After the Proclamation of Indonesian Independence, Tedjasukmana worked in various positions. From 1945 to 1946, he became the Associates Chief Justice of the district court and a member of the Indonesian National Committee Bukittinggi. Afterward, he was appointed as the vice mayor of Buktittinggi from 1947 to 1950. As a vice mayor, he held two positions: member of the West Sumatra Executive Agency and Central Indonesian National Committee. In 1949, he joined a group that opposed the merging of Labour Party of Indonesia to Communist Party of Indonesia. This group founded Labour Party.

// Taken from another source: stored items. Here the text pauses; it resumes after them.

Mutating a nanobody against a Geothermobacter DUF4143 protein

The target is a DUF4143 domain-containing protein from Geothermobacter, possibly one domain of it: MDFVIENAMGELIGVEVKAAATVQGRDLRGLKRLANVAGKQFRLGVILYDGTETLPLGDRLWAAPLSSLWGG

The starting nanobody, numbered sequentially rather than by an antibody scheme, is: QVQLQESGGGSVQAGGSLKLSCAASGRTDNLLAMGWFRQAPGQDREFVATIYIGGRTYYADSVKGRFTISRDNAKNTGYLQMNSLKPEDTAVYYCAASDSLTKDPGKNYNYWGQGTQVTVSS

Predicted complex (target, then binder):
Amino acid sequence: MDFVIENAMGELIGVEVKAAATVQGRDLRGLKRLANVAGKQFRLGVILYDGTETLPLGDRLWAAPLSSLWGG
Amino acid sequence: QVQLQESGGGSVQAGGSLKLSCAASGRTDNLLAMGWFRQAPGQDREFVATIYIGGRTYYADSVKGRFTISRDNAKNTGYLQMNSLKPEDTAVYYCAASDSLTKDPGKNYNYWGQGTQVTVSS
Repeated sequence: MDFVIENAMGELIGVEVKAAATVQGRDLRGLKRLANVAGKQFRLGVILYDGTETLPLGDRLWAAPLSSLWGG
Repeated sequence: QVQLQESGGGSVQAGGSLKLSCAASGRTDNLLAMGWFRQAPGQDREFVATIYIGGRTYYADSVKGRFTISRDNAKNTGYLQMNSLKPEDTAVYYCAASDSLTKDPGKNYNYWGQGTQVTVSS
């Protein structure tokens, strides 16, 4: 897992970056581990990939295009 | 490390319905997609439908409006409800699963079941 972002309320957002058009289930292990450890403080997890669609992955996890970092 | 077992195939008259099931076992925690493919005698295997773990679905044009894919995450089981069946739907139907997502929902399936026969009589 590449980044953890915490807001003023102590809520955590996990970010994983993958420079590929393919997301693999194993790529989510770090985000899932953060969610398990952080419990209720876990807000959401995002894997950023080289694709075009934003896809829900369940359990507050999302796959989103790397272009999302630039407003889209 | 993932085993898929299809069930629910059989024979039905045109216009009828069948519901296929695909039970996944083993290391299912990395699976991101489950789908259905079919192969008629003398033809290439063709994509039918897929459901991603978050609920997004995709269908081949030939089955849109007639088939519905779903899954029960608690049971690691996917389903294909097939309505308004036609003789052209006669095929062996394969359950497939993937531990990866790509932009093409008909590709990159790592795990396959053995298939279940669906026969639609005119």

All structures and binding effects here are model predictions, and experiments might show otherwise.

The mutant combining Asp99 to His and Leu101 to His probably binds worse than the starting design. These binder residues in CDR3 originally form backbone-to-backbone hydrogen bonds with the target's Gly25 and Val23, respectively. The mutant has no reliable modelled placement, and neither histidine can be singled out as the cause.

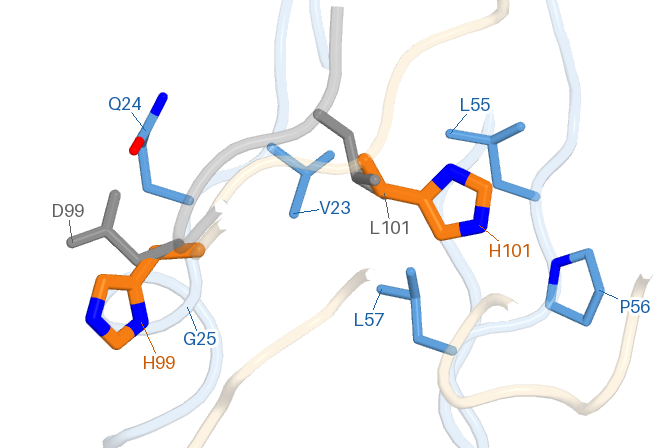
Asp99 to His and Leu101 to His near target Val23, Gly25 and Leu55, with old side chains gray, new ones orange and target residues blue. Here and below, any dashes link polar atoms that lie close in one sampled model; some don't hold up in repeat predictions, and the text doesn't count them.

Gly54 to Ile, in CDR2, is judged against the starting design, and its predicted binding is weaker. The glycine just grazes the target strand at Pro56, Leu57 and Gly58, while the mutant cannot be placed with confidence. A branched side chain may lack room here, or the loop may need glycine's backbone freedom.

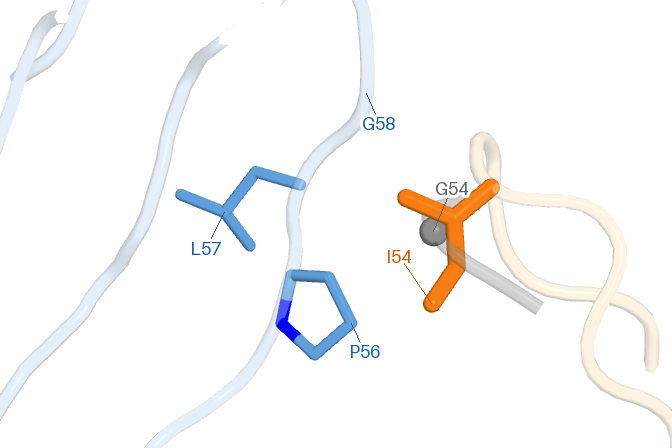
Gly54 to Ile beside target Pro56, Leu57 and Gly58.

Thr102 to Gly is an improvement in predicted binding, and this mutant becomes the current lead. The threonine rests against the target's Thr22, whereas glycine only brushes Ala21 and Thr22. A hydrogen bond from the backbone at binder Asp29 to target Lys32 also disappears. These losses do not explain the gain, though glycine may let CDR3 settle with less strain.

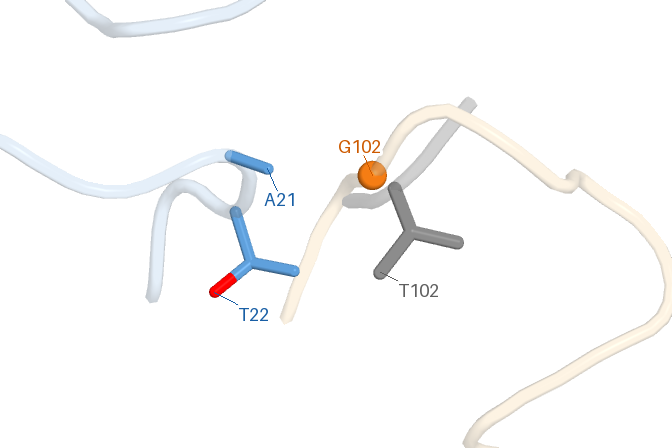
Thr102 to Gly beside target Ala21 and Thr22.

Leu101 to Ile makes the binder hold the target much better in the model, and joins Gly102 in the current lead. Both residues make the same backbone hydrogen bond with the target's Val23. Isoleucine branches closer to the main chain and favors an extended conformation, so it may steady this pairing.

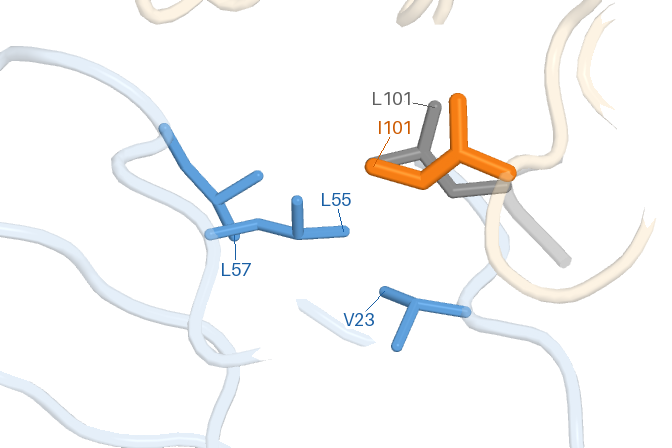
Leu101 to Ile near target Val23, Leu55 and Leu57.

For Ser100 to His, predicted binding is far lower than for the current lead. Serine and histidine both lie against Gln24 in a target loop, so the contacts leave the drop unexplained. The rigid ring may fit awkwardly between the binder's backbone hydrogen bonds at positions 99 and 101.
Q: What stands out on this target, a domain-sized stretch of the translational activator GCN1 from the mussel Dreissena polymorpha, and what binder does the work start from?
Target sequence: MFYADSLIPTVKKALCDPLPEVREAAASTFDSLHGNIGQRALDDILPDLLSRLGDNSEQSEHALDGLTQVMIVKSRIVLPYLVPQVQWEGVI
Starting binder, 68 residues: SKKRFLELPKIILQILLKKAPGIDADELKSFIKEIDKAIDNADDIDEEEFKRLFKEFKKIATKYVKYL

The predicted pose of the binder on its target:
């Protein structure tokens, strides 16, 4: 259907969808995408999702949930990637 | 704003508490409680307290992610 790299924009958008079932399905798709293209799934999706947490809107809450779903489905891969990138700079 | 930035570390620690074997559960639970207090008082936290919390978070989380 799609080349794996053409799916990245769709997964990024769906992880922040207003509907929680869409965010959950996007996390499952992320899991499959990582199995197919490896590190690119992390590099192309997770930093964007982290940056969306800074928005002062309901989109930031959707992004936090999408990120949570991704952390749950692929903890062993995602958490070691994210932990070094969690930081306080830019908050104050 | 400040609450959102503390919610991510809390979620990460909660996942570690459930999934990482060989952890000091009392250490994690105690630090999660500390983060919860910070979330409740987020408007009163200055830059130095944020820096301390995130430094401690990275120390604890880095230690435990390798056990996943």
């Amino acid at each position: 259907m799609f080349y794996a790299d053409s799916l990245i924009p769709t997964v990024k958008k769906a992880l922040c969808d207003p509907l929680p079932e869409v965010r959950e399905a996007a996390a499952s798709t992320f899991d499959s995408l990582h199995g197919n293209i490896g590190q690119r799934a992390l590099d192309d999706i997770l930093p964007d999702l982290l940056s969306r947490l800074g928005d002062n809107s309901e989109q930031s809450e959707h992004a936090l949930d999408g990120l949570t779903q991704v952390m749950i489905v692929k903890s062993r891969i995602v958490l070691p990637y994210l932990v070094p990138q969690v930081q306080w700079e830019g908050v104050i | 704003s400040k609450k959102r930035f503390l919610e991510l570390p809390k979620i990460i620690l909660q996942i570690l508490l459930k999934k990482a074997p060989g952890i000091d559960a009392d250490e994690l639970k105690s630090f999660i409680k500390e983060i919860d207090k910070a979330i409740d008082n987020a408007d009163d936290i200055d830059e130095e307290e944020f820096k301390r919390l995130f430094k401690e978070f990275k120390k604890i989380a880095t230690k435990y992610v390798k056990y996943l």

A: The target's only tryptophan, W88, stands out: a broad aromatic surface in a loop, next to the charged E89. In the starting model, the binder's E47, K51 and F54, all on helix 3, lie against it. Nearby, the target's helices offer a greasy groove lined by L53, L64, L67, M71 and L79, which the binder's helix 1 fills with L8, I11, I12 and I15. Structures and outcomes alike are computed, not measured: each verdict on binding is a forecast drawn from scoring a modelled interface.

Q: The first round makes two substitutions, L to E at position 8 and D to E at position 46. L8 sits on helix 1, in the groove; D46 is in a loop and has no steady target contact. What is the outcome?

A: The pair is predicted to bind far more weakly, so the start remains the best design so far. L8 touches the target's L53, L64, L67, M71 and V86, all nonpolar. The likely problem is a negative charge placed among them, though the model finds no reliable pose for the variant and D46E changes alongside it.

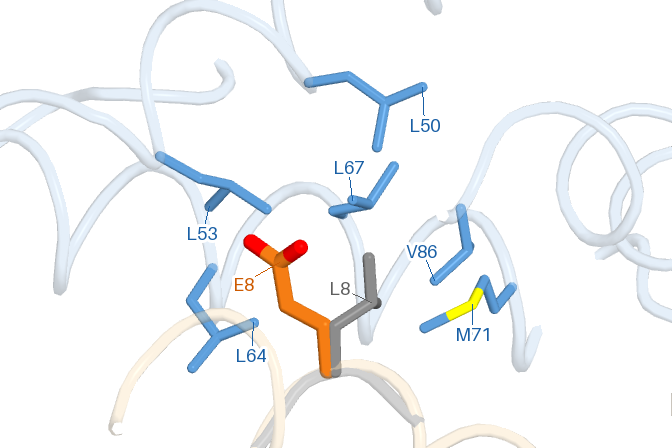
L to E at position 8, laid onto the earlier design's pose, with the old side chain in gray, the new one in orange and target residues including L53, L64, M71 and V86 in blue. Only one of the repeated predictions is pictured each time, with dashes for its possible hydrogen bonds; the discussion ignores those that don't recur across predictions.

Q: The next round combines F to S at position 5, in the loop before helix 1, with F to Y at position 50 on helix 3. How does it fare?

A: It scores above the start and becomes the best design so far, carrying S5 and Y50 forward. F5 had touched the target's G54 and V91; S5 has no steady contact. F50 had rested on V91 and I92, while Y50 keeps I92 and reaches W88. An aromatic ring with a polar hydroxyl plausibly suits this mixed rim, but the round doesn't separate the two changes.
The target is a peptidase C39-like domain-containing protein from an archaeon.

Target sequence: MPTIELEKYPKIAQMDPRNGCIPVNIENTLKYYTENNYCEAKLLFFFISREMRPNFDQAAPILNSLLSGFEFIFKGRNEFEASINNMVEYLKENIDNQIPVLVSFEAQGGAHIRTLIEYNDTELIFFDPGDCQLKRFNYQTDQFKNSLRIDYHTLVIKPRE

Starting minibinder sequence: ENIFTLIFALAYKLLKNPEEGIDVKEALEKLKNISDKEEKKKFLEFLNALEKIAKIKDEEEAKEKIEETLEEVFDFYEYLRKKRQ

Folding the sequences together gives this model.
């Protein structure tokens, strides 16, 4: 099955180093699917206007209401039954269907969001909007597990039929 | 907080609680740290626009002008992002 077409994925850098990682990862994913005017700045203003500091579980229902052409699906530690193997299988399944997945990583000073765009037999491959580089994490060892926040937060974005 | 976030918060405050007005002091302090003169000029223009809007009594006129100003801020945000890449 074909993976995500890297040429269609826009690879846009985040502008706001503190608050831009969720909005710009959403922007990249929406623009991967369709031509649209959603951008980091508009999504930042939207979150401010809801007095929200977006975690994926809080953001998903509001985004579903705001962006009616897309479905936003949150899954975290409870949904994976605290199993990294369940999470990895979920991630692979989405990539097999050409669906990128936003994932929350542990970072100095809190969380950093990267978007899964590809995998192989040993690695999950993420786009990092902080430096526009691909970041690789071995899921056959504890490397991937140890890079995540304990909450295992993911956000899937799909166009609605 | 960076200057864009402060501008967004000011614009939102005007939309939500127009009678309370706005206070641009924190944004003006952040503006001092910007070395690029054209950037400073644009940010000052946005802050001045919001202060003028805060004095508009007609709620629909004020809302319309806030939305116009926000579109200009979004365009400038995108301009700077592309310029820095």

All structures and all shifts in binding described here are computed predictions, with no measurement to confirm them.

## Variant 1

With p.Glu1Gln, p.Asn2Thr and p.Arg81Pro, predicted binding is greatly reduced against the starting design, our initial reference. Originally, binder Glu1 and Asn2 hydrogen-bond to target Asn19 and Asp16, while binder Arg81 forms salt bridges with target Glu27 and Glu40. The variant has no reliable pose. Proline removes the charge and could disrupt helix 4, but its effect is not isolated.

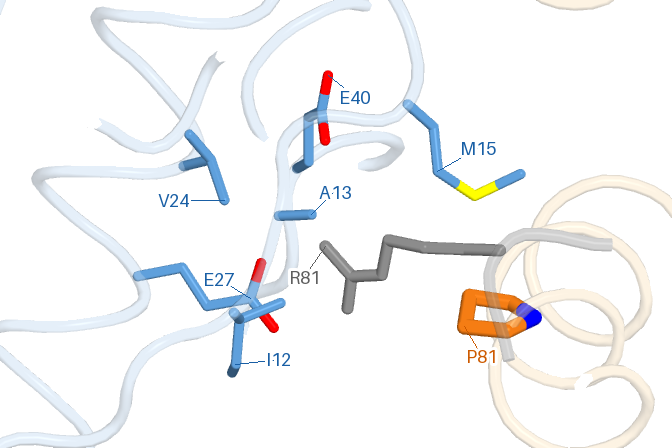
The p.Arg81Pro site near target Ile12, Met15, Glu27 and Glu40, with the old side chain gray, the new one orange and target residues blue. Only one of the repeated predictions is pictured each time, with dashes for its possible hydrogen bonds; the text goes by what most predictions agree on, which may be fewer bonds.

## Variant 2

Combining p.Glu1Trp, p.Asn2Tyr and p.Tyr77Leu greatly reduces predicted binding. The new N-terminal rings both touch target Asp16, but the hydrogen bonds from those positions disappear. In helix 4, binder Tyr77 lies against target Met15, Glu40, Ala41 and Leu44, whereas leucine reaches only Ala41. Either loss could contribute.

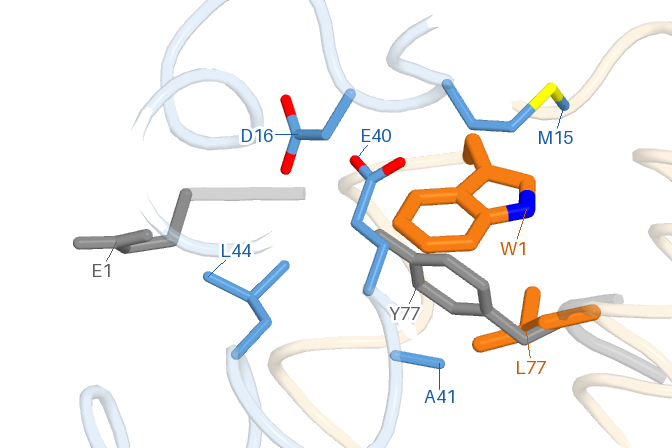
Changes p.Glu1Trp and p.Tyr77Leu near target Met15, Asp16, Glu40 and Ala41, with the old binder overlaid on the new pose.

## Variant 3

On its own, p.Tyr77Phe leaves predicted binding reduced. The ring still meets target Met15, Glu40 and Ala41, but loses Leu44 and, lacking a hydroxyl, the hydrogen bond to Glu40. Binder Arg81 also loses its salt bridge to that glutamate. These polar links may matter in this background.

As the United States of Indonesia was founded, he became a temporary People's Representative Council member from 1950 to 1951.

== Minister of Labor ==
Tedjakusuma was appointed as a labor minister from 1951 to 1953 under two different prime ministers. During his two-year tenure, he issued a controversial policy, Emergency Act No. 15/1951, that banned labor strikes. After the enactment of the emergency law, he created an advisory council for employment, aiming to give advice on employment mediation, labor distribution, labor expansion, vocational training for workers, and career guidance.
Besides, he established the Women's Labor Social Committee in 1951. He also served as the chairman of the Labour Party's political bureau from 1951 to 1956.

== Post-ministership ==
Tedjasukmana was the candidate for People's Representative Council from Labour Party on 1955 Indonesian Constitutional Assembly election. In 1958, he authored a book titled "The Political Character of the Indonesian Trade Union Movement." He finished his dissertation at Cornell University in 1961 with the title of "The Development of Labor Policy and Legislation in the Republic." He then served as the Chairman of the Indonesian Management Institute and also Deputy Chairman of the Indonesian Labor Foundation.

== Personal life ==
Tedjakusuma was married to a Minangkabau woman and had five children. He died on 30 October 1981 in Gatot Soebroto Army Hospital due to heart attack and was buried in Tanah Kusir Cemetery. His grandson, Jason Tedjasukmana, is the Head of Corporate Communications at Google Indonesia (2016–present).